Sunshine said this to me a few weeks back, right about the time I started this job I now basically hate. I had somehow allowed myself to get so anemic (and probably malnourished) that I damn near passed out while getting mah roots dyed.
Because I have done this before (time and time again), we knew how to solve the problem. Iron supplements, nutritional shakes, less pseudo-food that comes in crinkly wrappers and lives in vending machines.
So I spent all the moneys and bought all the things to help me get healthy.
Sunshine's only comment? "Cindy, don't stop doing this shit when you get to feeling better. This is your pattern. You get sick, you take the pills and drink the shakes, you get to feeling better, and you stop taking the pills and drinking the shakes." I promised to keep up with it and not get sick again.
Here I am, mere weeks later, skipping the shakes and not taking the pills.
I feel like shit. I have no energy and I am always hungry no matter how much I have eaten. I am craving cookies and candy, which is just my body trying to slap a band-aid on the problem.
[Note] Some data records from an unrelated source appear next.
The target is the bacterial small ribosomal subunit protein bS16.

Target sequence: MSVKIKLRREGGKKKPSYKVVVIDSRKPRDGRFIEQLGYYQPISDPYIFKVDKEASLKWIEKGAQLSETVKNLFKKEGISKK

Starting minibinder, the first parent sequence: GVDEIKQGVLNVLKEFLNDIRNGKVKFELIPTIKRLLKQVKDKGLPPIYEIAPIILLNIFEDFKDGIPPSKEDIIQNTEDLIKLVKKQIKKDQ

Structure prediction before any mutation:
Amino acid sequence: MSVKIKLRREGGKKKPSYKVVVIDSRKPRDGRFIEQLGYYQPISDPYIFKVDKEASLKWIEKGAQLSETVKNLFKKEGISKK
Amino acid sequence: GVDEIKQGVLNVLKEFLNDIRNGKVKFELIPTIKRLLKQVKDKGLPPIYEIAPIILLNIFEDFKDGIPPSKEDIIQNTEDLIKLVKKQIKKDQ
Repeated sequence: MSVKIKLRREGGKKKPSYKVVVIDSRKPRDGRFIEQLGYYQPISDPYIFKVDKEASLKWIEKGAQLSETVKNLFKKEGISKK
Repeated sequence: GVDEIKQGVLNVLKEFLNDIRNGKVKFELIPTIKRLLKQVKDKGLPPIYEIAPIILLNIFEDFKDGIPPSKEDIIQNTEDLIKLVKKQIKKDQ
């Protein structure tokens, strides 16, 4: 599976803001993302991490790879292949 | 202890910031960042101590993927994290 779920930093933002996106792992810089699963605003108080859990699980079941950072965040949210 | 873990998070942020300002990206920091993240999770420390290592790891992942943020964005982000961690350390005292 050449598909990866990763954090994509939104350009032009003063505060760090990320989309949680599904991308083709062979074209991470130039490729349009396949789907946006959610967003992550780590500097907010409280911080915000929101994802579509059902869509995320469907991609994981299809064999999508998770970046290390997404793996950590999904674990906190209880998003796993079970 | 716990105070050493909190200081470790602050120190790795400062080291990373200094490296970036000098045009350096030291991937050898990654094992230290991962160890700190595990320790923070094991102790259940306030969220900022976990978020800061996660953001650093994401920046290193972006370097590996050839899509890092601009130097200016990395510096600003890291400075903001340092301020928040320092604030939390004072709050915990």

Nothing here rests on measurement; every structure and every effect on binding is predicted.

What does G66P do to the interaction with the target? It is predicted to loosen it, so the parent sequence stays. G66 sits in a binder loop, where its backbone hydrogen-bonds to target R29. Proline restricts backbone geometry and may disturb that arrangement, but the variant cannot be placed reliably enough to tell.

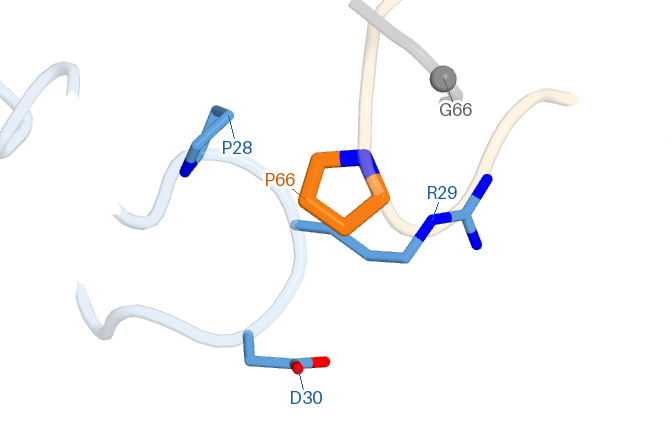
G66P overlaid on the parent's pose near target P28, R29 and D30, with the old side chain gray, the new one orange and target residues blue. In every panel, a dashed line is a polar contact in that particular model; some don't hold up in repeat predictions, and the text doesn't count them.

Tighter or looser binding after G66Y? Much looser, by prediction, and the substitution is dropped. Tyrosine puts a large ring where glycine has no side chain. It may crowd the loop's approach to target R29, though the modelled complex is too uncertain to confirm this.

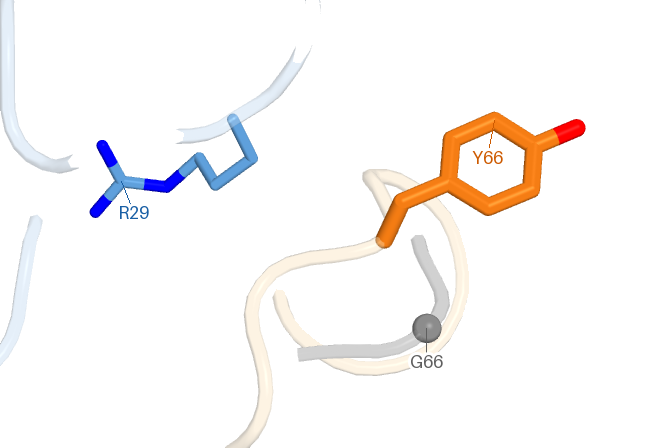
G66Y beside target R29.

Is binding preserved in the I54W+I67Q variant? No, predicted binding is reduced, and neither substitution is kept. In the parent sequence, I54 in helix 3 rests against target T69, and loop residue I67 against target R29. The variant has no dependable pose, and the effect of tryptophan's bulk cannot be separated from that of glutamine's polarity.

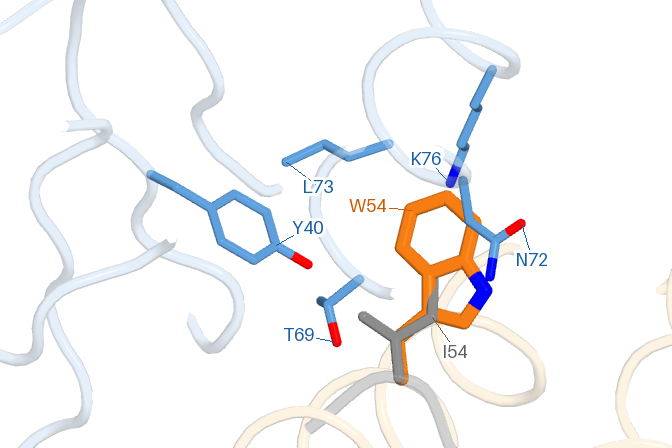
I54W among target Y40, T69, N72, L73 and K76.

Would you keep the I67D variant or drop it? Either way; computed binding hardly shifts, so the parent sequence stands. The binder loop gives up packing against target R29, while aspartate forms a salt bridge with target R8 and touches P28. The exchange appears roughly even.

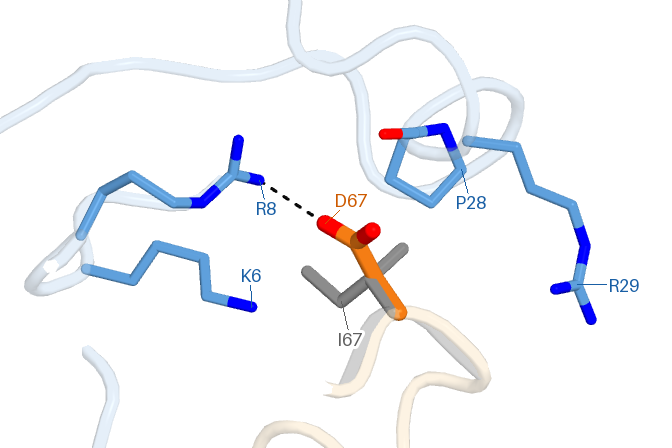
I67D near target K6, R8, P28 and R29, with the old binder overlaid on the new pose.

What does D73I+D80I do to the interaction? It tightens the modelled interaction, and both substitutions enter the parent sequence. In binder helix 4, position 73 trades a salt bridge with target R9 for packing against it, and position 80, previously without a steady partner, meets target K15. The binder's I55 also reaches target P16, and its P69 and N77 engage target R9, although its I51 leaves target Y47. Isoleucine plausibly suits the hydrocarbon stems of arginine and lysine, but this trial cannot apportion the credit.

I really woke up to this when I caught myself thinking: "OK, today we're getting the nails did and going to the grocery store, so we're going to have candy for breakfast. We can skip the shake this morning"
(never mind that I skipped the shake yesterday morning too, and felt like absolute hell all day)
and then I heard Sunshine's words in my head:
"Cindy, this is your pattern."
Fuck. I'm off to drink that shake and eat something with protein in it. Thank heaven for protein bars and energy bars that are good for you yet taste like things that come in crinkly wrappers and live in vending machines.